Electrochemiluminescence sensor based on the target recognition-induced aggregation of sensing units for Hg2+ determination

Abstract In this work, the target recognition-induced aggregation of sensing units was initiated on a solid electrode to develop an enhanced surface-tethered electrochemiluminescence (ECL) sensor for Hg2+ analysis. Thymine (T) was assembled on upconversion nanoparticles (UCNP) as sensing units (T-UCNP). In the presence of Hg2+, the T monolayer-modified Au electrode (AuE/T) absorbed Hg2+ and T-UCNP by T-Hg2+-T matching. Surface-tethered T-UCNP further recruited more Hg2+, as well as T-UCNP, thus forming a UCNP-T-Hg2+-T-UCNP reticular architecture on the surface of the electrode.

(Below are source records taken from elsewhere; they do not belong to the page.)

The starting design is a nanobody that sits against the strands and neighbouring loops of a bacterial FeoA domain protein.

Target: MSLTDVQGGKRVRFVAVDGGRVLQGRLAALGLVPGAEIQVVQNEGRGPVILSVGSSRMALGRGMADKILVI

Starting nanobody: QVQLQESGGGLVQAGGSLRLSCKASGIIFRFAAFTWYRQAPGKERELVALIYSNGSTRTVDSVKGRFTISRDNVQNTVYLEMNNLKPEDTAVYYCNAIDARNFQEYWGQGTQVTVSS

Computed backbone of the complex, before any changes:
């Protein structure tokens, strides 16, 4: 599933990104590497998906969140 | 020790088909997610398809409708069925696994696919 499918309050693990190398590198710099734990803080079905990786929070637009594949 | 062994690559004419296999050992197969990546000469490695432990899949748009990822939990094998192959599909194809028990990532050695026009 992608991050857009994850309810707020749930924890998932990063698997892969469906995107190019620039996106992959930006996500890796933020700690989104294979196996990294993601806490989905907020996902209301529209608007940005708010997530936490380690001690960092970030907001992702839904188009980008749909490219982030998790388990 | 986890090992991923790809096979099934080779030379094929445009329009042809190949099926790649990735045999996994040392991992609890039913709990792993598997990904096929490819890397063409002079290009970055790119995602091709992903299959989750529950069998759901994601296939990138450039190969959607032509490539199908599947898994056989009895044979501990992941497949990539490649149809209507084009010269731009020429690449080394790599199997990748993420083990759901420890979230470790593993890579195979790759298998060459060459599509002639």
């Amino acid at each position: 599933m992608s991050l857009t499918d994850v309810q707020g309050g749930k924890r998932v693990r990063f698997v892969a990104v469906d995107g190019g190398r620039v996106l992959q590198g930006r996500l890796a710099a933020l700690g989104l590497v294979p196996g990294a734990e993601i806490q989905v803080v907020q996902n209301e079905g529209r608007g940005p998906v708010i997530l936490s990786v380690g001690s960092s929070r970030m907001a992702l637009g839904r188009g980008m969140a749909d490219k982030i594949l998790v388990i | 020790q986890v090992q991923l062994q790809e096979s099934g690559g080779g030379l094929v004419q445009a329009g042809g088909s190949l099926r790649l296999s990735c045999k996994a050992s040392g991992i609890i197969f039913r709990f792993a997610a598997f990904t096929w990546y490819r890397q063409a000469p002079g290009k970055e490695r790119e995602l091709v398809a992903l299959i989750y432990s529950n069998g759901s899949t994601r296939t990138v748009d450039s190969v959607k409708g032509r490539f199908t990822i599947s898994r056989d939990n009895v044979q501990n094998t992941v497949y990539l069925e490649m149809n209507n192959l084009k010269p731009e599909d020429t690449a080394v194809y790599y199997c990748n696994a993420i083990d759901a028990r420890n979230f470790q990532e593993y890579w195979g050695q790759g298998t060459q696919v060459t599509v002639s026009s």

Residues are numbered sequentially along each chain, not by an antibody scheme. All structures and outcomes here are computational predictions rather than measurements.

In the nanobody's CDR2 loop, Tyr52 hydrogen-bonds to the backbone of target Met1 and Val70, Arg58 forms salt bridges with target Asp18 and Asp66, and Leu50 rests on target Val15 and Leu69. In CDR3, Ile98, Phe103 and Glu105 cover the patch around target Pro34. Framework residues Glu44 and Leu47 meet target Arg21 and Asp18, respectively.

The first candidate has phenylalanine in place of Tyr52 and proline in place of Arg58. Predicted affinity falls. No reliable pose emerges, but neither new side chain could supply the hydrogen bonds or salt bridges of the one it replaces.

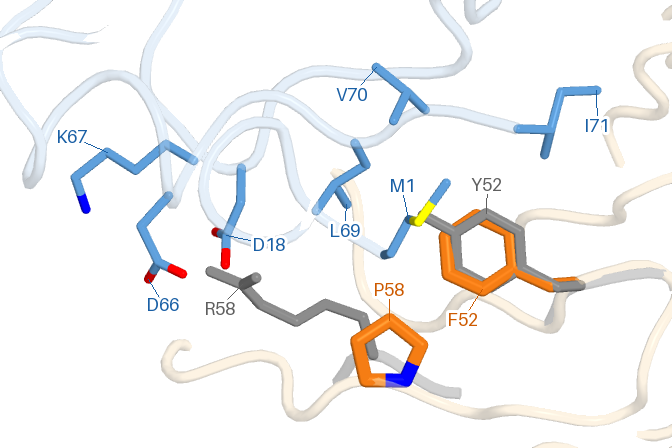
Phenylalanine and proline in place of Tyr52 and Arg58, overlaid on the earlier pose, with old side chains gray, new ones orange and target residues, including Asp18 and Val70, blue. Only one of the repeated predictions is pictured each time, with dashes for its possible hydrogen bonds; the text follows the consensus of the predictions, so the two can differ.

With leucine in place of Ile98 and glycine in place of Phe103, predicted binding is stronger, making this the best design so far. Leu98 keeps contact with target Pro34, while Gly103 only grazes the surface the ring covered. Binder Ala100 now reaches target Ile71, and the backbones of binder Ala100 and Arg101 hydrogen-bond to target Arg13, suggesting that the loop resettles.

Hg2+ quantification was subsequently conducted by detecting the ECL signal amplified by the captured UCNP. During ECL analysis, target recognition and signal accumulation were simultaneously realized by the target-induced aggregation of T-UCNP. The simple and flexible strategy proposed in this work immobilized ECL emitters efficiently and simplified the preparation procedure of the sensor. The proposed ECL sensor displayed a low limit of detection of 0.38 pmol L−1 and favorable recoveries (84.8%–98.7%) during real-sample analysis.